→ **PROBLEM TO SOLVE**
Give all of the data again exactly as written, omitting every image.

Source records
------------------------------------
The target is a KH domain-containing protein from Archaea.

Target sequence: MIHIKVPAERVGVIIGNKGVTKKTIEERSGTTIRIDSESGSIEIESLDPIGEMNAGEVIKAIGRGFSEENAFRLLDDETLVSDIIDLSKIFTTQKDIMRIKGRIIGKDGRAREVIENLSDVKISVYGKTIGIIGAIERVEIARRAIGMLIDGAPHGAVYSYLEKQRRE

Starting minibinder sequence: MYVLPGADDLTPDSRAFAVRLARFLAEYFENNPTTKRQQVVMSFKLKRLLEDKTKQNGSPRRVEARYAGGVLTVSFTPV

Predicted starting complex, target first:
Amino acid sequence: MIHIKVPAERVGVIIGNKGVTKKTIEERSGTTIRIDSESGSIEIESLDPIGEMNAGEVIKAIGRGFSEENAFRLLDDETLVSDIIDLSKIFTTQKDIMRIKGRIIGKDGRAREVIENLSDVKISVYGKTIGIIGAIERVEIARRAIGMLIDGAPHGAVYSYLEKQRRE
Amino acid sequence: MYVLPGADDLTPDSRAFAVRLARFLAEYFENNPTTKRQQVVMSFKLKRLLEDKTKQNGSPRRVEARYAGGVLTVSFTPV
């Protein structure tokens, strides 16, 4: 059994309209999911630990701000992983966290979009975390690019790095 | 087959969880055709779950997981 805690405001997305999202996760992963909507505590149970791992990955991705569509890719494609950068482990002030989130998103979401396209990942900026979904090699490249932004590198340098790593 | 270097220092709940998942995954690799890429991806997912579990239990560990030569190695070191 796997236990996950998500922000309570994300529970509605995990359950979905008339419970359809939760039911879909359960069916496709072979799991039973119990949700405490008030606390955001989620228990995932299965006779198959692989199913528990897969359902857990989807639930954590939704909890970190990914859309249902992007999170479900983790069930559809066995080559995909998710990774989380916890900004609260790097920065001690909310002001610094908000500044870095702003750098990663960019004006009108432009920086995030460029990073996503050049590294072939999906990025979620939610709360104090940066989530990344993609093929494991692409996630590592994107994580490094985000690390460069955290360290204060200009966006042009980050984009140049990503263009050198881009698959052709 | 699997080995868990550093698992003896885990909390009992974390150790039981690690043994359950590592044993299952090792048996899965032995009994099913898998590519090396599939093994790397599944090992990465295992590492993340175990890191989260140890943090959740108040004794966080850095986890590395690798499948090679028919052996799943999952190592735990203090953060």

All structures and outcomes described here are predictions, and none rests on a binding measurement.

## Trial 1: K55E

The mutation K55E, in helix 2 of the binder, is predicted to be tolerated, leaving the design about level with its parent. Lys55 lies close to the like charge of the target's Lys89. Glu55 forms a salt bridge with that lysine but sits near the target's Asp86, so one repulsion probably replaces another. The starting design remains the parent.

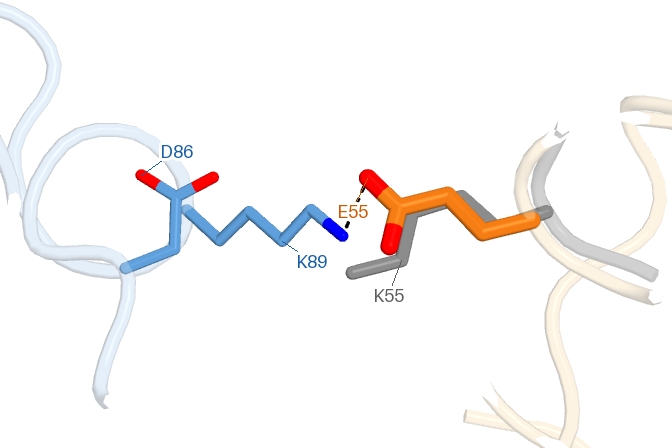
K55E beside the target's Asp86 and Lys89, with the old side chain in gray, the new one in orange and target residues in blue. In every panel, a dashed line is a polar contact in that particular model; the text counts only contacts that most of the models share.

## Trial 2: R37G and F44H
------------------------------------
→ **TASK ANSWER**
The target is a KH domain-containing protein from Archaea.

Target sequence: MIHIKVPAERVGVIIGNKGVTKKTIEERSGTTIRIDSESGSIEIESLDPIGEMNAGEVIKAIGRGFSEENAFRLLDDETLVSDIIDLSKIFTTQKDIMRIKGRIIGKDGRAREVIENLSDVKISVYGKTIGIIGAIERVEIARRAIGMLIDGAPHGAVYSYLEKQRRE

Starting minibinder sequence: MYVLPGADDLTPDSRAFAVRLARFLAEYFENNPTTKRQQVVMSFKLKRLLEDKTKQNGSPRRVEARYAGGVLTVSFTPV

Predicted starting complex, target first:
Amino acid sequence: MIHIKVPAERVGVIIGNKGVTKKTIEERSGTTIRIDSESGSIEIESLDPIGEMNAGEVIKAIGRGFSEENAFRLLDDETLVSDIIDLSKIFTTQKDIMRIKGRIIGKDGRAREVIENLSDVKISVYGKTIGIIGAIERVEIARRAIGMLIDGAPHGAVYSYLEKQRRE
Amino acid sequence: MYVLPGADDLTPDSRAFAVRLARFLAEYFENNPTTKRQQVVMSFKLKRLLEDKTKQNGSPRRVEARYAGGVLTVSFTPV
């Protein structure tokens, strides 16, 4: 059994309209999911630990701000992983966290979009975390690019790095 | 087959969880055709779950997981 805690405001997305999202996760992963909507505590149970791992990955991705569509890719494609950068482990002030989130998103979401396209990942900026979904090699490249932004590198340098790593 | 270097220092709940998942995954690799890429991806997912579990239990560990030569190695070191 796997236990996950998500922000309570994300529970509605995990359950979905008339419970359809939760039911879909359960069916496709072979799991039973119990949700405490008030606390955001989620228990995932299965006779198959692989199913528990897969359902857990989807639930954590939704909890970190990914859309249902992007999170479900983790069930559809066995080559995909998710990774989380916890900004609260790097920065001690909310002001610094908000500044870095702003750098990663960019004006009108432009920086995030460029990073996503050049590294072939999906990025979620939610709360104090940066989530990344993609093929494991692409996630590592994107994580490094985000690390460069955290360290204060200009966006042009980050984009140049990503263009050198881009698959052709 | 699997080995868990550093698992003896885990909390009992974390150790039981690690043994359950590592044993299952090792048996899965032995009994099913898998590519090396599939093994790397599944090992990465295992590492993340175990890191989260140890943090959740108040004794966080850095986890590395690798499948090679028919052996799943999952190592735990203090953060």

All structures and outcomes described here are predictions, and none rests on a binding measurement.

## Trial 1: K55E

The mutation K55E, in helix 2 of the binder, is predicted to be tolerated, leaving the design about level with its parent. Lys55 lies close to the like charge of the target's Lys89. Glu55 forms a salt bridge with that lysine but sits near the target's Asp86, so one repulsion probably replaces another. The starting design remains the parent.

K55E beside the target's Asp86 and Lys89, with the old side chain in gray, the new one in orange and target residues in blue. In every panel, a dashed line is a polar contact in that particular model; the text counts only contacts that most of the models share.

## Trial 2: R37G and F44H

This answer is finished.